Ich habe immer noch einen Abzug dieses Sommergespenstes vor mir - ein blasser, öliger Schatten, elegant vor eine Landschaft aus brüchiger Leinwand postiert, die abgetragene Kleidung von Staub überpudert. Es trägt einen schäbigen Schlapphut, schwere Stiefel, ausgebeulte Hosen; Zelt und Geige über die Schulter gehängt, und aus dem leeren Gesicht starrt, so gelblich-weiß wie Eier, ein Paar Augen, unausgebrütet
und heute nicht mehr zu erkennen.“
Glück und Charme
Lees Entscheidung zu Fuß zu gehen ist eine romantische - er hätte ja auch einfach den Zug nehmen können. Geld hat er keines vorab gespart - als Künstler hat er einfach seine Geige mit und erfiedelt sich an den Straßenecken Almosen. (Also immer Straßenmusikanten Geld geben, die brauchen es und man weiß ja nie, vielleicht sind das Renaissance-Menschen wie Lee, der auch noch malen konnte.
Nonpareil Books
Laurie verlässt sich auf sein Glück und seinen Charme und wandert alleine oder mit Landstreichern und Arbeitslosen und landflüchtigen Bauern über die Landstraßen und Berge und übernachtet viel im Freien. Im Sommer 1935 führt das inmitten der spanischen Kornfelder natürlich zum Hitzedelirium und man ist froh, wenn man an einen Gasthof kommt. Spanien ist arm und desolat und Gasthöfe haben entweder nur Stroh als Bett oder zweifelhafte Betreiber.
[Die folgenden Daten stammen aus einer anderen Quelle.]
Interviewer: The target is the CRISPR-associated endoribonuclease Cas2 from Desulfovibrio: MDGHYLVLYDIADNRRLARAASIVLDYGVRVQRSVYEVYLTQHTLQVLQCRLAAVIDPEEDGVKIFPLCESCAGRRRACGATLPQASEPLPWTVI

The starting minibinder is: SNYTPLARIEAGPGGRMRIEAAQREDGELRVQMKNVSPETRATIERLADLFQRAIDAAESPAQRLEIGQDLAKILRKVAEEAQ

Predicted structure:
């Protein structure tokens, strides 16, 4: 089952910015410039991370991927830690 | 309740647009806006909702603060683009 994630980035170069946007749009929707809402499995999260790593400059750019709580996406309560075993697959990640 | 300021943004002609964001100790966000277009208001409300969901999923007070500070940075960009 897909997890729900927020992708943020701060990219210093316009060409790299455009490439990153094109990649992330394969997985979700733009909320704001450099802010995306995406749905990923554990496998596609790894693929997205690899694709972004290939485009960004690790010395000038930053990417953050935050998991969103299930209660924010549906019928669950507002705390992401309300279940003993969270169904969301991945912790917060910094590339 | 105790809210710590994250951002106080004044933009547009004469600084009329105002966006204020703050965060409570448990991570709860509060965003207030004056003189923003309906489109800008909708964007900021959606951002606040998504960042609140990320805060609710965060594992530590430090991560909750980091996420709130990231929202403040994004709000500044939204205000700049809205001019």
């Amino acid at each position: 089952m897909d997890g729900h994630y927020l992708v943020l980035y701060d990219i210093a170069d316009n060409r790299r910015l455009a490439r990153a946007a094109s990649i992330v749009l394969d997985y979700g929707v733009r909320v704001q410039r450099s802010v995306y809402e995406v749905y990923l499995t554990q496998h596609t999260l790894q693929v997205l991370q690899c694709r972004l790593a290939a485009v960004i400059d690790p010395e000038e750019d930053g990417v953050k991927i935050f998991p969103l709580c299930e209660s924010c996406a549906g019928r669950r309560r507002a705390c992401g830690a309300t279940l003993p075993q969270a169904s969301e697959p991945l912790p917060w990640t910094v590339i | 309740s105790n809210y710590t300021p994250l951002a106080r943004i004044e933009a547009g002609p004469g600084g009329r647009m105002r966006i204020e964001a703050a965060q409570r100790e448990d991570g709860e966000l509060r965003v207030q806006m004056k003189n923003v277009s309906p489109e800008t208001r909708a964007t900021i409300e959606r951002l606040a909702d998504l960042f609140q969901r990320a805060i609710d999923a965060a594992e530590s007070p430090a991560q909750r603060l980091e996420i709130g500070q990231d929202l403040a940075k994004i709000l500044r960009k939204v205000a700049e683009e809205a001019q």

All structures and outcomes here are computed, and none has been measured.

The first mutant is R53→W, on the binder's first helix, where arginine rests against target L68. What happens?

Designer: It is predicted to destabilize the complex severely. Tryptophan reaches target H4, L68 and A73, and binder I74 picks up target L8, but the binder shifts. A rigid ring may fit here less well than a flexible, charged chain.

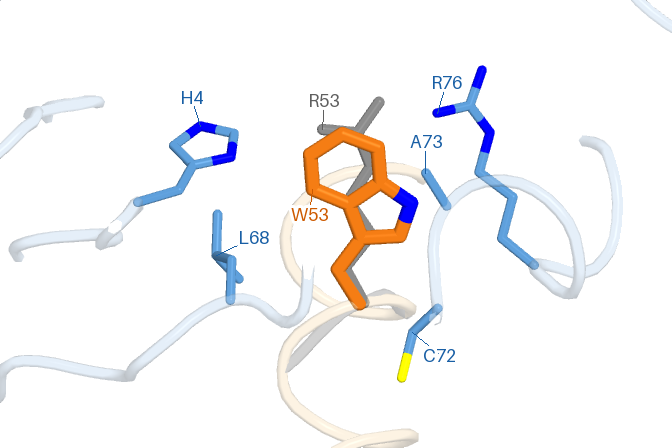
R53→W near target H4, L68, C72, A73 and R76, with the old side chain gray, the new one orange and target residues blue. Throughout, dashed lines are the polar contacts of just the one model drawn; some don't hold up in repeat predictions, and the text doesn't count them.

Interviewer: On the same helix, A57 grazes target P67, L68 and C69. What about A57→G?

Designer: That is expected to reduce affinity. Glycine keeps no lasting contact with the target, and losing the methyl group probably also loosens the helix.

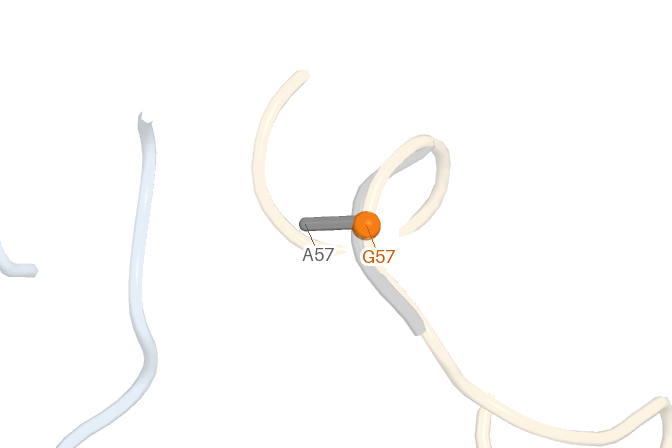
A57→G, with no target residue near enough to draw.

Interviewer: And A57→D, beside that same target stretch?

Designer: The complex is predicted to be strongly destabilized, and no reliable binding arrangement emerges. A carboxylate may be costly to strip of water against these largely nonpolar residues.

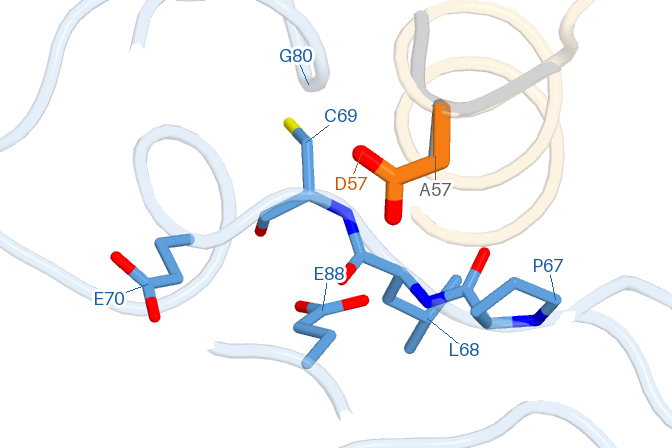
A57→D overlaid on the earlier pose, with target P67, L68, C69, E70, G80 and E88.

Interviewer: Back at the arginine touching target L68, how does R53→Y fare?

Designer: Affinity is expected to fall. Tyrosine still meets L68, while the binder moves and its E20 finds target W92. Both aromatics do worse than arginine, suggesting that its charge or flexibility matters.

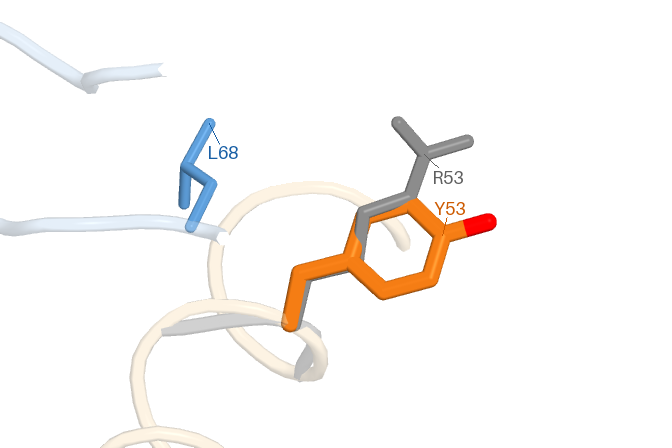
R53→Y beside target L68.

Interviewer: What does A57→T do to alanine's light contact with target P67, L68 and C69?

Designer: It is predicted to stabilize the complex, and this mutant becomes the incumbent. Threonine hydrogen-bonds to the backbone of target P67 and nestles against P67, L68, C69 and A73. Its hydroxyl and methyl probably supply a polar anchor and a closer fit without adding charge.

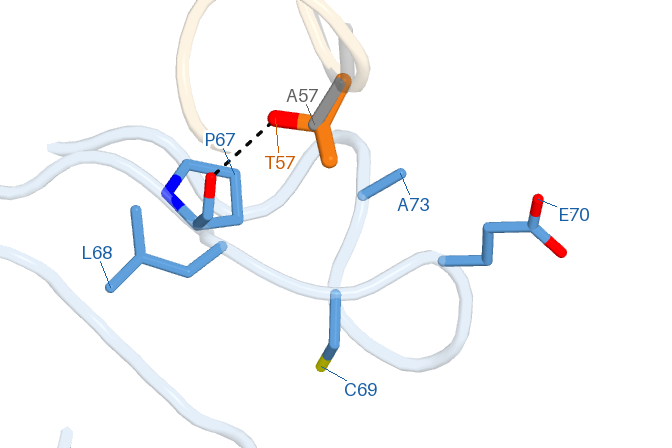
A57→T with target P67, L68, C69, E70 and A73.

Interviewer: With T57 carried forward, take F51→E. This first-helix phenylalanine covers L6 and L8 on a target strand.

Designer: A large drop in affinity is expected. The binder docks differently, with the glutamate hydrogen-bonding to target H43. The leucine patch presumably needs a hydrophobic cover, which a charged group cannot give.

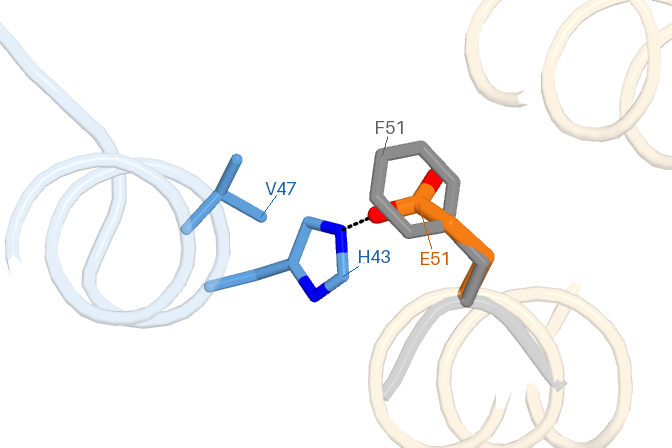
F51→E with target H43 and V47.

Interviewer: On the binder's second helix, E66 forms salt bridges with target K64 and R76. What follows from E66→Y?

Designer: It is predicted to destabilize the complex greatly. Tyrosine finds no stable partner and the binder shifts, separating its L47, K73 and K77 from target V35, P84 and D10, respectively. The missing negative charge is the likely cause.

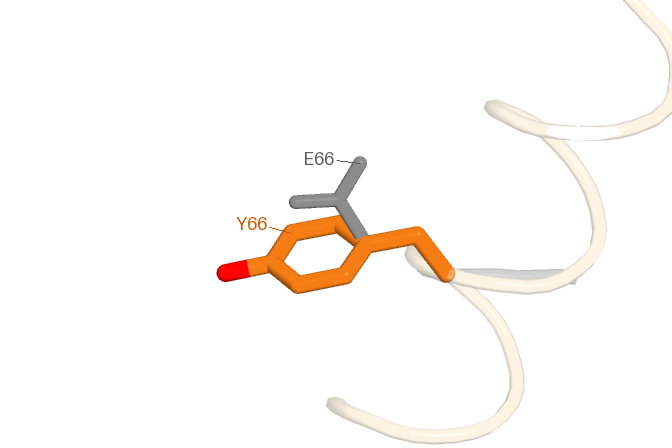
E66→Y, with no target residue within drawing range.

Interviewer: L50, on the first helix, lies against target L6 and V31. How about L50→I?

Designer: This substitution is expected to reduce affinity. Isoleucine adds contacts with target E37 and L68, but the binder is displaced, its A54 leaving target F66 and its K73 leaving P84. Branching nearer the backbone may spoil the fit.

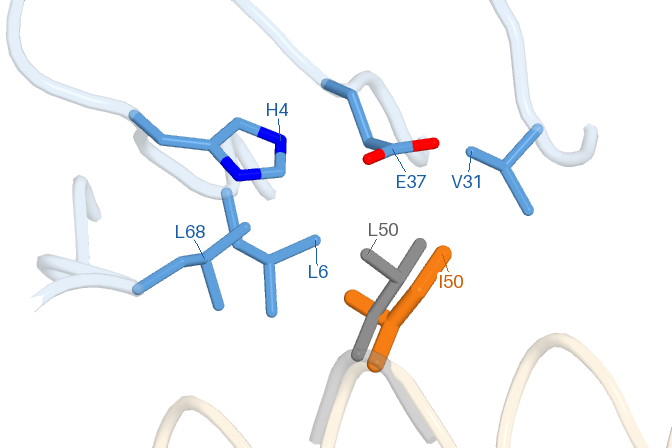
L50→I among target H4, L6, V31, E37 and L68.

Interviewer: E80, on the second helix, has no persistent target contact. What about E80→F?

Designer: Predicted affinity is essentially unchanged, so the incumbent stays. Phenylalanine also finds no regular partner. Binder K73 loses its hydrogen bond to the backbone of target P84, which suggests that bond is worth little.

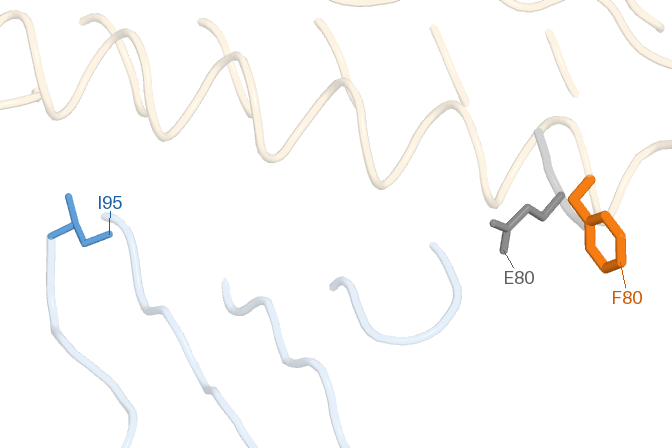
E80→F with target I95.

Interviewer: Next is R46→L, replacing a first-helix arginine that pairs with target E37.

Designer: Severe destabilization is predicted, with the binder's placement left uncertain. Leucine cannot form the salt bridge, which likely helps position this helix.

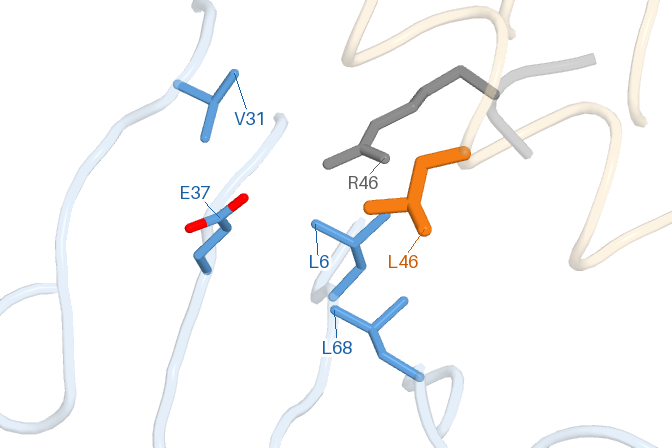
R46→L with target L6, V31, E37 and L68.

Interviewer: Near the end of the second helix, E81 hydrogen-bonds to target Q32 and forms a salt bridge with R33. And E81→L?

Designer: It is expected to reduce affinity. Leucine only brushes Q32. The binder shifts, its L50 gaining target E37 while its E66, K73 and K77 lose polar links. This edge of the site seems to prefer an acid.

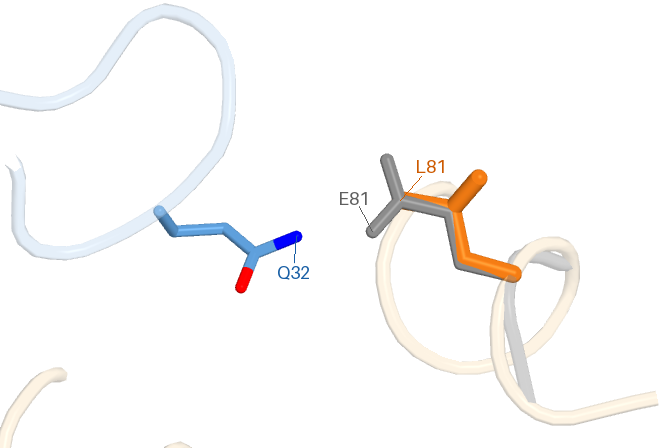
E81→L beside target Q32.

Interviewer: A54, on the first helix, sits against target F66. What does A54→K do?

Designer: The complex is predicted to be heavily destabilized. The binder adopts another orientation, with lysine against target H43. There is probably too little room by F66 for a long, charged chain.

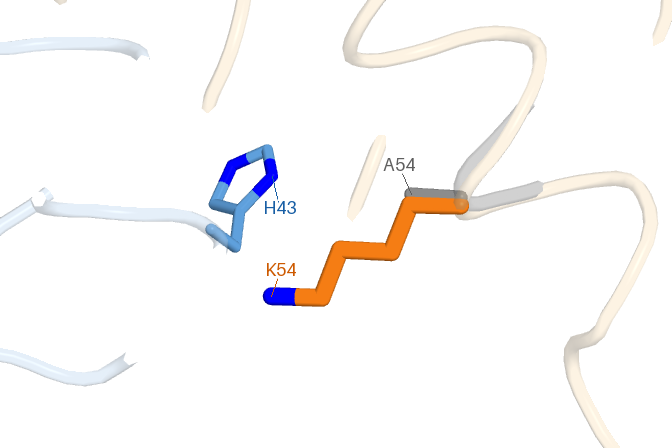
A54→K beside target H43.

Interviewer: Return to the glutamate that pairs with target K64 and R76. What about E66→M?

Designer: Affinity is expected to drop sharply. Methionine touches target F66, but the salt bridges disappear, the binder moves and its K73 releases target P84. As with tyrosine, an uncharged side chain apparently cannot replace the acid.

„Die schmale Treppe triefte von schmierigem Fett und stank nach fiebrigem Moder. Sie schien eigens dafür gemacht, den Besucher in Depressionen oder gar in den Wahnsinn zu treiben. Ich erklomm sie halb trotzig, halb ängstlich, während der Säufer hinter mir herkeuchte. Auf halbem Wege saß in einer Nische noch ein kleines blasses Kind, das aus einer Kartoffel eine Puppe schnitzte; als wir herankamen, wandte es sich um, sah uns erschrocken an und biss den kleinen Kopf ab.“
Cádiz
Laurie Lee trifft auf seinem langen Weg englische Poeten im Exil, etliche Mädchen, deutsche Straßenmusikerkollegen und heilige Narren. Das rückständige Spanien glüht im religiösen Wahn, in den Wangen der Betrunkenen und den vereinzelten Glühbirnen.
CC BY 2.0, flickr.com, User: cudipeich / José Antonio Cartelle
„Sie erzählten mir von Familien, die in den Tavernen Fischreste von den Fußböden schabten und zu Haus Suppe daraus kochten; von anderen, die davon lebten, dass sie Katzen und Hunde fingen und sie über Feuern aus Schwemmholz brieten.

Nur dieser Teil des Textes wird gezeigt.